Recorded data
BEGIN
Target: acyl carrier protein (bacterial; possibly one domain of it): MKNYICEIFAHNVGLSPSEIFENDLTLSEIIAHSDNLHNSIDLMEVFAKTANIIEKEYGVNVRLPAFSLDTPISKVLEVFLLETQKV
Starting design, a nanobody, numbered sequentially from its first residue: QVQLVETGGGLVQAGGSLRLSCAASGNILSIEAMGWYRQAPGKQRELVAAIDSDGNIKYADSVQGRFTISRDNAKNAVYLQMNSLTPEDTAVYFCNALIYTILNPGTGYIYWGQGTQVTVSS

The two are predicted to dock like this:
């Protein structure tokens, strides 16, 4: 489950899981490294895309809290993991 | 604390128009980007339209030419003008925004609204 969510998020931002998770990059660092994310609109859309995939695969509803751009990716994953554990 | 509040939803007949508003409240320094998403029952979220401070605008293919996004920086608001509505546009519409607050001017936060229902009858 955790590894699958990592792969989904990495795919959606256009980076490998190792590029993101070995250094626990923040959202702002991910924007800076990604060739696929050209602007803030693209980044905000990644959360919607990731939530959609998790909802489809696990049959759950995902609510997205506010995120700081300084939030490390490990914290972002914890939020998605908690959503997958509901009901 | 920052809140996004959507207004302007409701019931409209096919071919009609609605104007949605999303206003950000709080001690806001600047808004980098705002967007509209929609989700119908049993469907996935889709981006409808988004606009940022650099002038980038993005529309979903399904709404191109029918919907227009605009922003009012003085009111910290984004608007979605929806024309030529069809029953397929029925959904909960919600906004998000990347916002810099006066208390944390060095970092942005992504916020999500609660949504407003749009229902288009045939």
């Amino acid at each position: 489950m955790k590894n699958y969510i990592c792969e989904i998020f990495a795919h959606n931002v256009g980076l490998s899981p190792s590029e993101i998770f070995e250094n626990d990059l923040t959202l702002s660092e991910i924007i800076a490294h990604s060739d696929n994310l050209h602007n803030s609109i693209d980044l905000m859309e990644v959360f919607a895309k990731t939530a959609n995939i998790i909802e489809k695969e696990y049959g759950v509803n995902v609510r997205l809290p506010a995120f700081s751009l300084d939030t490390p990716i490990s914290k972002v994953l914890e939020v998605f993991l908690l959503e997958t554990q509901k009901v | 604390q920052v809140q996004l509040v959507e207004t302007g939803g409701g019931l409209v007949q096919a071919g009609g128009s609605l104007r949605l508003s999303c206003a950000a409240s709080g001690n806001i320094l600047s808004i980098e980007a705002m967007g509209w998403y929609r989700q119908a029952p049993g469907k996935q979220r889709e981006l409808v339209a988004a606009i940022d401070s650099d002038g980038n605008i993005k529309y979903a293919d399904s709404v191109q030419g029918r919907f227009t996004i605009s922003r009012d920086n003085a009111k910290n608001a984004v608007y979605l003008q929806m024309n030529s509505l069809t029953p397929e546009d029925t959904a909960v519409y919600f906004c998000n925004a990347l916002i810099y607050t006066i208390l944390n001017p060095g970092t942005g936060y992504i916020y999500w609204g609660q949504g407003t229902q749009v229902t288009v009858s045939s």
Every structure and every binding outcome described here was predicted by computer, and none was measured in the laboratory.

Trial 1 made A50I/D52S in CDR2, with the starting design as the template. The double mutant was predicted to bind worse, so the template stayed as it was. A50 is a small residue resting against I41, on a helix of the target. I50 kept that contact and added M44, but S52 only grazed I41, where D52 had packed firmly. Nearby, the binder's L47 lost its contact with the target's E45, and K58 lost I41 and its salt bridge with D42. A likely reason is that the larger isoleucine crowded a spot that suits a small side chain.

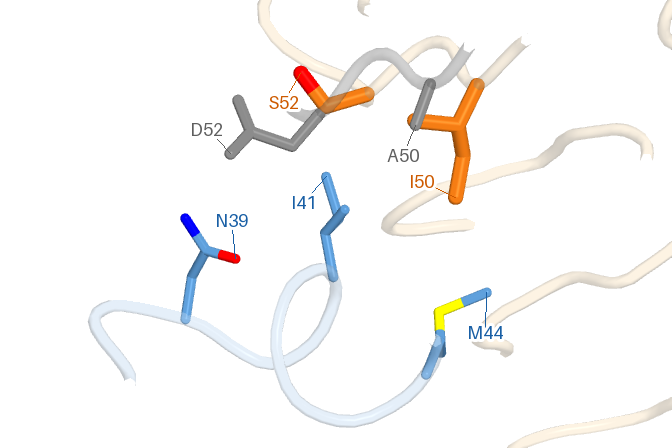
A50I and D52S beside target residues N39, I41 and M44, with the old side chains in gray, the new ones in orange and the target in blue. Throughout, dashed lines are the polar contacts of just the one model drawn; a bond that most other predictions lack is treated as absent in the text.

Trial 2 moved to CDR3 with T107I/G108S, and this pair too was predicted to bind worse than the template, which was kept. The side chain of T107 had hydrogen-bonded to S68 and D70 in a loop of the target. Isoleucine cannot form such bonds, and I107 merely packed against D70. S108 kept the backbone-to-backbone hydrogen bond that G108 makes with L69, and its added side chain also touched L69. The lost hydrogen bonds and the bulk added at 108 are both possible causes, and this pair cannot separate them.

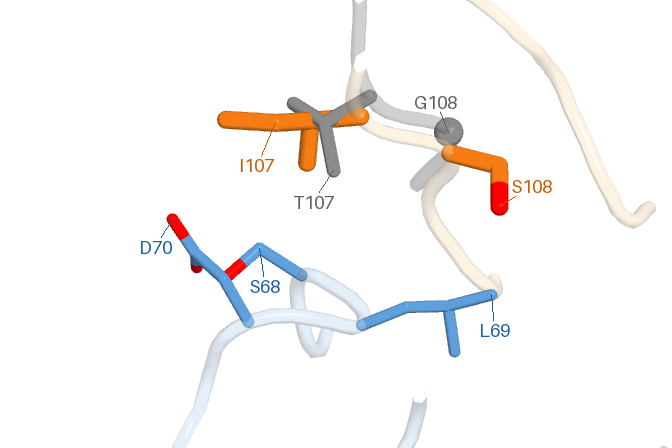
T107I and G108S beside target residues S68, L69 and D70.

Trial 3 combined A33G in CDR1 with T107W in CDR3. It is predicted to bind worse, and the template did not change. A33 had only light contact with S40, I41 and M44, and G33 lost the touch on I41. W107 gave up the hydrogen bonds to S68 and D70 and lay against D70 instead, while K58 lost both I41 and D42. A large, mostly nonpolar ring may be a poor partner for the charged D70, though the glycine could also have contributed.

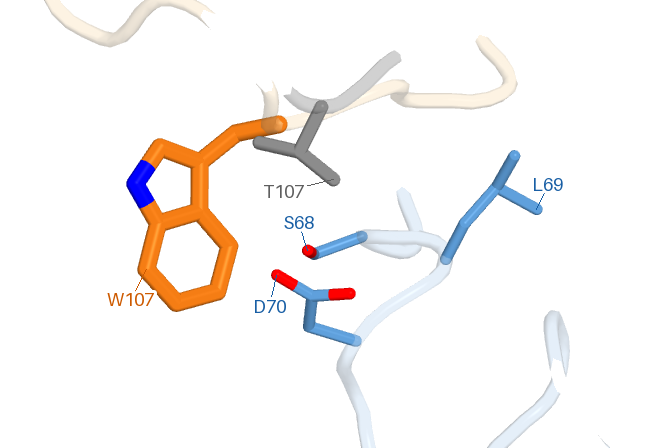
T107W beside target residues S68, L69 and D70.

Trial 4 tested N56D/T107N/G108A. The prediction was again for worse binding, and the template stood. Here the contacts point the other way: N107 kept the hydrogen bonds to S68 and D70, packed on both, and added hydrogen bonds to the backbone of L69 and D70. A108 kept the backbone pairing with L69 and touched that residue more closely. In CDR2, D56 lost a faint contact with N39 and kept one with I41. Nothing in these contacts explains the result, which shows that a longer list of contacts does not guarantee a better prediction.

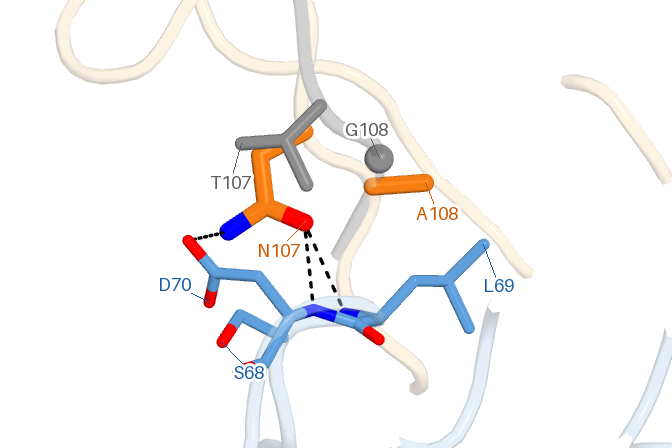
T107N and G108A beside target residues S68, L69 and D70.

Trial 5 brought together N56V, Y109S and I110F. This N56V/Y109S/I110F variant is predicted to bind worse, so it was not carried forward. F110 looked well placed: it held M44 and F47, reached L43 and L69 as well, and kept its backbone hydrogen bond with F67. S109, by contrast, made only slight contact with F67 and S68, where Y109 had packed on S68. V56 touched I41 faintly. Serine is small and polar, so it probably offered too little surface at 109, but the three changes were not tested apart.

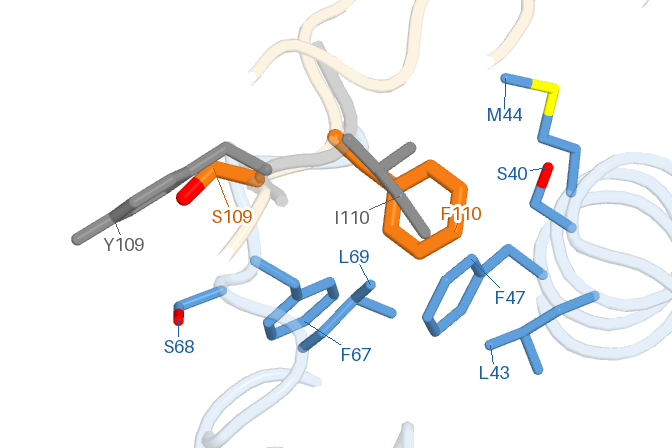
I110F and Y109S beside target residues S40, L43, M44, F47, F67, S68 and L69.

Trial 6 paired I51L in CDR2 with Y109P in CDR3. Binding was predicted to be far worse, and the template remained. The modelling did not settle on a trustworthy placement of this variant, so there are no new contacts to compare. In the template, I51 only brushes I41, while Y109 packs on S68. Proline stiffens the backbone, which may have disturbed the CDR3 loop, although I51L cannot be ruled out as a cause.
END
### Task details
With the pictures excluded, the records are to be reproduced exactly.

### Result
Target: acyl carrier protein (bacterial; possibly one domain of it): MKNYICEIFAHNVGLSPSEIFENDLTLSEIIAHSDNLHNSIDLMEVFAKTANIIEKEYGVNVRLPAFSLDTPISKVLEVFLLETQKV
Starting design, a nanobody, numbered sequentially from its first residue: QVQLVETGGGLVQAGGSLRLSCAASGNILSIEAMGWYRQAPGKQRELVAAIDSDGNIKYADSVQGRFTISRDNAKNAVYLQMNSLTPEDTAVYFCNALIYTILNPGTGYIYWGQGTQVTVSS

The two are predicted to dock like this:
């Protein structure tokens, strides 16, 4: 489950899981490294895309809290993991 | 604390128009980007339209030419003008925004609204 969510998020931002998770990059660092994310609109859309995939695969509803751009990716994953554990 | 509040939803007949508003409240320094998403029952979220401070605008293919996004920086608001509505546009519409607050001017936060229902009858 955790590894699958990592792969989904990495795919959606256009980076490998190792590029993101070995250094626990923040959202702002991910924007800076990604060739696929050209602007803030693209980044905000990644959360919607990731939530959609998790909802489809696990049959759950995902609510997205506010995120700081300084939030490390490990914290972002914890939020998605908690959503997958509901009901 | 920052809140996004959507207004302007409701019931409209096919071919009609609605104007949605999303206003950000709080001690806001600047808004980098705002967007509209929609989700119908049993469907996935889709981006409808988004606009940022650099002038980038993005529309979903399904709404191109029918919907227009605009922003009012003085009111910290984004608007979605929806024309030529069809029953397929029925959904909960919600906004998000990347916002810099006066208390944390060095970092942005992504916020999500609660949504407003749009229902288009045939």
């Amino acid at each position: 489950m955790k590894n699958y969510i990592c792969e989904i998020f990495a795919h959606n931002v256009g980076l490998s899981p190792s590029e993101i998770f070995e250094n626990d990059l923040t959202l702002s660092e991910i924007i800076a490294h990604s060739d696929n994310l050209h602007n803030s609109i693209d980044l905000m859309e990644v959360f919607a895309k990731t939530a959609n995939i998790i909802e489809k695969e696990y049959g759950v509803n995902v609510r997205l809290p506010a995120f700081s751009l300084d939030t490390p990716i490990s914290k972002v994953l914890e939020v998605f993991l908690l959503e997958t554990q509901k009901v | 604390q920052v809140q996004l509040v959507e207004t302007g939803g409701g019931l409209v007949q096919a071919g009609g128009s609605l104007r949605l508003s999303c206003a950000a409240s709080g001690n806001i320094l600047s808004i980098e980007a705002m967007g509209w998403y929609r989700q119908a029952p049993g469907k996935q979220r889709e981006l409808v339209a988004a606009i940022d401070s650099d002038g980038n605008i993005k529309y979903a293919d399904s709404v191109q030419g029918r919907f227009t996004i605009s922003r009012d920086n003085a009111k910290n608001a984004v608007y979605l003008q929806m024309n030529s509505l069809t029953p397929e546009d029925t959904a909960v519409y919600f906004c998000n925004a990347l916002i810099y607050t006066i208390l944390n001017p060095g970092t942005g936060y992504i916020y999500w609204g609660q949504g407003t229902q749009v229902t288009v009858s045939s």
Every structure and every binding outcome described here was predicted by computer, and none was measured in the laboratory.

Trial 1 made A50I/D52S in CDR2, with the starting design as the template. The double mutant was predicted to bind worse, so the template stayed as it was. A50 is a small residue resting against I41, on a helix of the target. I50 kept that contact and added M44, but S52 only grazed I41, where D52 had packed firmly. Nearby, the binder's L47 lost its contact with the target's E45, and K58 lost I41 and its salt bridge with D42. A likely reason is that the larger isoleucine crowded a spot that suits a small side chain.

A50I and D52S beside target residues N39, I41 and M44, with the old side chains in gray, the new ones in orange and the target in blue. Throughout, dashed lines are the polar contacts of just the one model drawn; a bond that most other predictions lack is treated as absent in the text.

Trial 2 moved to CDR3 with T107I/G108S, and this pair too was predicted to bind worse than the template, which was kept. The side chain of T107 had hydrogen-bonded to S68 and D70 in a loop of the target. Isoleucine cannot form such bonds, and I107 merely packed against D70. S108 kept the backbone-to-backbone hydrogen bond that G108 makes with L69, and its added side chain also touched L69. The lost hydrogen bonds and the bulk added at 108 are both possible causes, and this pair cannot separate them.

T107I and G108S beside target residues S68, L69 and D70.

Trial 3 combined A33G in CDR1 with T107W in CDR3. It is predicted to bind worse, and the template did not change. A33 had only light contact with S40, I41 and M44, and G33 lost the touch on I41. W107 gave up the hydrogen bonds to S68 and D70 and lay against D70 instead, while K58 lost both I41 and D42. A large, mostly nonpolar ring may be a poor partner for the charged D70, though the glycine could also have contributed.

T107W beside target residues S68, L69 and D70.

Trial 4 tested N56D/T107N/G108A. The prediction was again for worse binding, and the template stood. Here the contacts point the other way: N107 kept the hydrogen bonds to S68 and D70, packed on both, and added hydrogen bonds to the backbone of L69 and D70. A108 kept the backbone pairing with L69 and touched that residue more closely. In CDR2, D56 lost a faint contact with N39 and kept one with I41. Nothing in these contacts explains the result, which shows that a longer list of contacts does not guarantee a better prediction.

T107N and G108A beside target residues S68, L69 and D70.

Trial 5 brought together N56V, Y109S and I110F. This N56V/Y109S/I110F variant is predicted to bind worse, so it was not carried forward. F110 looked well placed: it held M44 and F47, reached L43 and L69 as well, and kept its backbone hydrogen bond with F67. S109, by contrast, made only slight contact with F67 and S68, where Y109 had packed on S68. V56 touched I41 faintly. Serine is small and polar, so it probably offered too little surface at 109, but the three changes were not tested apart.

I110F and Y109S beside target residues S40, L43, M44, F47, F67, S68 and L69.

Trial 6 paired I51L in CDR2 with Y109P in CDR3. Binding was predicted to be far worse, and the template remained. The modelling did not settle on a trustworthy placement of this variant, so there are no new contacts to compare. In the template, I51 only brushes I41, while Y109 packs on S68. Proline stiffens the backbone, which may have disturbed the CDR3 loop, although I51L cannot be ruled out as a cause.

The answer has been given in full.